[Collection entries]

******************************

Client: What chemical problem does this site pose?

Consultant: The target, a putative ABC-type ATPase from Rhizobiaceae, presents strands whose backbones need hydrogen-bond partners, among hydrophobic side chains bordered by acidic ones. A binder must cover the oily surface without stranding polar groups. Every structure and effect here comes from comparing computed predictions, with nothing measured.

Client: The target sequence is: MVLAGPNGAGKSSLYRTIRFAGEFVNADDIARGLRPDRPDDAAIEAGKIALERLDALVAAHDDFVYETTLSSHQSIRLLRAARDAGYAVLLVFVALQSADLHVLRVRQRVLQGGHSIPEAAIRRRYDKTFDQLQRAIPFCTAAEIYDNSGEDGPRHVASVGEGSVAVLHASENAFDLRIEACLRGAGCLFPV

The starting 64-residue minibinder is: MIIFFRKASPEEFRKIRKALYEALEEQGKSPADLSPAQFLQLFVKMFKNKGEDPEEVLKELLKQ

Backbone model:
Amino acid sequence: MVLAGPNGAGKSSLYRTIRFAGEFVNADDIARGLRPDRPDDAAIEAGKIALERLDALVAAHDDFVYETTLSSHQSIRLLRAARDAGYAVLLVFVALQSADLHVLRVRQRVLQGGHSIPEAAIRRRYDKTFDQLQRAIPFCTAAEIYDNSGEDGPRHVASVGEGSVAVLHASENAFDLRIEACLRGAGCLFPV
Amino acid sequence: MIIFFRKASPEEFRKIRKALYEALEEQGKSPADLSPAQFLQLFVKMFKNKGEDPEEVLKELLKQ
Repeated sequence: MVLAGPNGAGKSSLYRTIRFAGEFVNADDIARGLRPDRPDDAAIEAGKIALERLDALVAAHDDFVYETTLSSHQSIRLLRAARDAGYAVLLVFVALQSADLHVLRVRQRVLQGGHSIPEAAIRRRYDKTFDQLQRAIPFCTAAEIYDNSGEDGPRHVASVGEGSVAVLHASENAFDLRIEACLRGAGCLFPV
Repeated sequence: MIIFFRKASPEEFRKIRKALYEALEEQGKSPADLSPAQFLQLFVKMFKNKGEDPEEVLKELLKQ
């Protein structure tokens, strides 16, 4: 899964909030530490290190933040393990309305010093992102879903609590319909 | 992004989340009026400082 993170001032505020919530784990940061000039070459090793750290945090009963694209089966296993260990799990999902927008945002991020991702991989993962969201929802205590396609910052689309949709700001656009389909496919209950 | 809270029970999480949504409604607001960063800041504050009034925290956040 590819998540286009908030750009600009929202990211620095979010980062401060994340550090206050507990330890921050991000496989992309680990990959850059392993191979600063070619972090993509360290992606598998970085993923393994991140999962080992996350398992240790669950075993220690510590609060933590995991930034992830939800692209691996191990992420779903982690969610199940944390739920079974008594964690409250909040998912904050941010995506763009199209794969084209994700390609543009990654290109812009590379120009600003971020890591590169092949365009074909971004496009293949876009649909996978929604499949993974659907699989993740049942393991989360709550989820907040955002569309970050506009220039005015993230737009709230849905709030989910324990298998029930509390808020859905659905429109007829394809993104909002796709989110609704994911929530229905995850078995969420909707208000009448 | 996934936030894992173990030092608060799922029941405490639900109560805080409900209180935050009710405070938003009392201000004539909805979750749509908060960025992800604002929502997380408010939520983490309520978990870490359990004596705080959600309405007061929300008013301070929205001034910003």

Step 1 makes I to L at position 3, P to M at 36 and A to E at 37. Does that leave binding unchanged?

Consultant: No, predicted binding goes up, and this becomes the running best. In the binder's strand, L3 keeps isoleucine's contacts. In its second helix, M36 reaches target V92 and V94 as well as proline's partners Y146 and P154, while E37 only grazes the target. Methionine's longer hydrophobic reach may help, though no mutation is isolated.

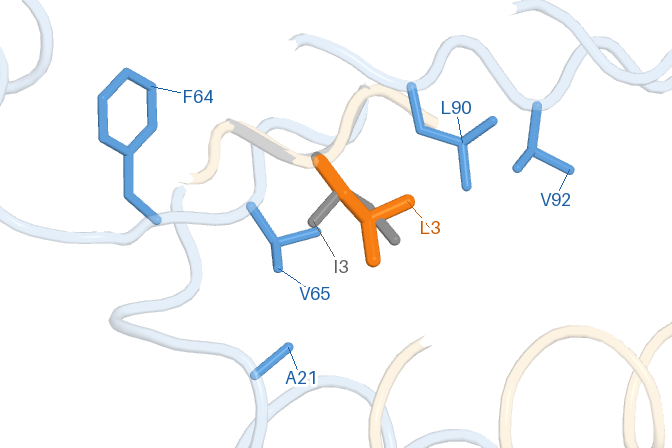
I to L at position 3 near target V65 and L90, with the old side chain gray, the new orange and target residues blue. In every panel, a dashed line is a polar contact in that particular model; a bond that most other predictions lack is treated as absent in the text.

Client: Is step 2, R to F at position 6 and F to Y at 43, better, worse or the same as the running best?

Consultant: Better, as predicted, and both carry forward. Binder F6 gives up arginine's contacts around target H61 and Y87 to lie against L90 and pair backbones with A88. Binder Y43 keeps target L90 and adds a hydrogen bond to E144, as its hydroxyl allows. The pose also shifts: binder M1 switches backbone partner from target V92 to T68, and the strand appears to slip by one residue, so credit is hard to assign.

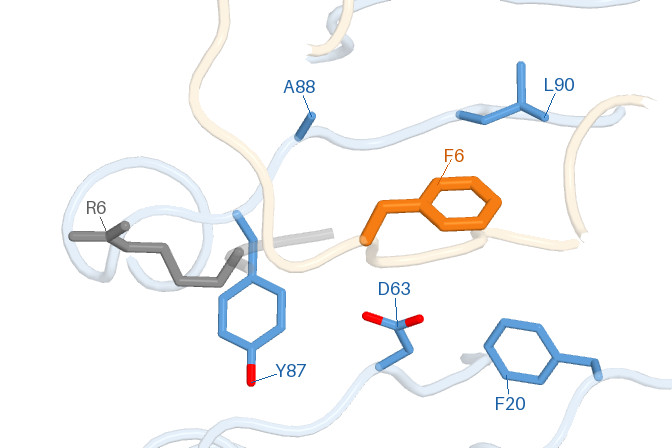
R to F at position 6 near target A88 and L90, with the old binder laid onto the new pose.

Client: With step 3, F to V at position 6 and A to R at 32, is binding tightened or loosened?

******************************

WHAT TO WORK ON: From the opening line of the data above through the line that contains "Client: The target", please print each line as it stands and only those lines.

EXERCISE RESULT:
Client: What chemical problem does this site pose?

Consultant: The target, a putative ABC-type ATPase from Rhizobiaceae, presents strands whose backbones need hydrogen-bond partners, among hydrophobic side chains bordered by acidic ones. A binder must cover the oily surface without stranding polar groups. Every structure and effect here comes from comparing computed predictions, with nothing measured.

Client: The target sequence is: MVLAGPNGAGKSSLYRTIRFAGEFVNADDIARGLRPDRPDDAAIEAGKIALERLDALVAAHDDFVYETTLSSHQSIRLLRAARDAGYAVLLVFVALQSADLHVLRVRQRVLQGGHSIPEAAIRRRYDKTFDQLQRAIPFCTAAEIYDNSGEDGPRHVASVGEGSVAVLHASENAFDLRIEACLRGAGCLFPV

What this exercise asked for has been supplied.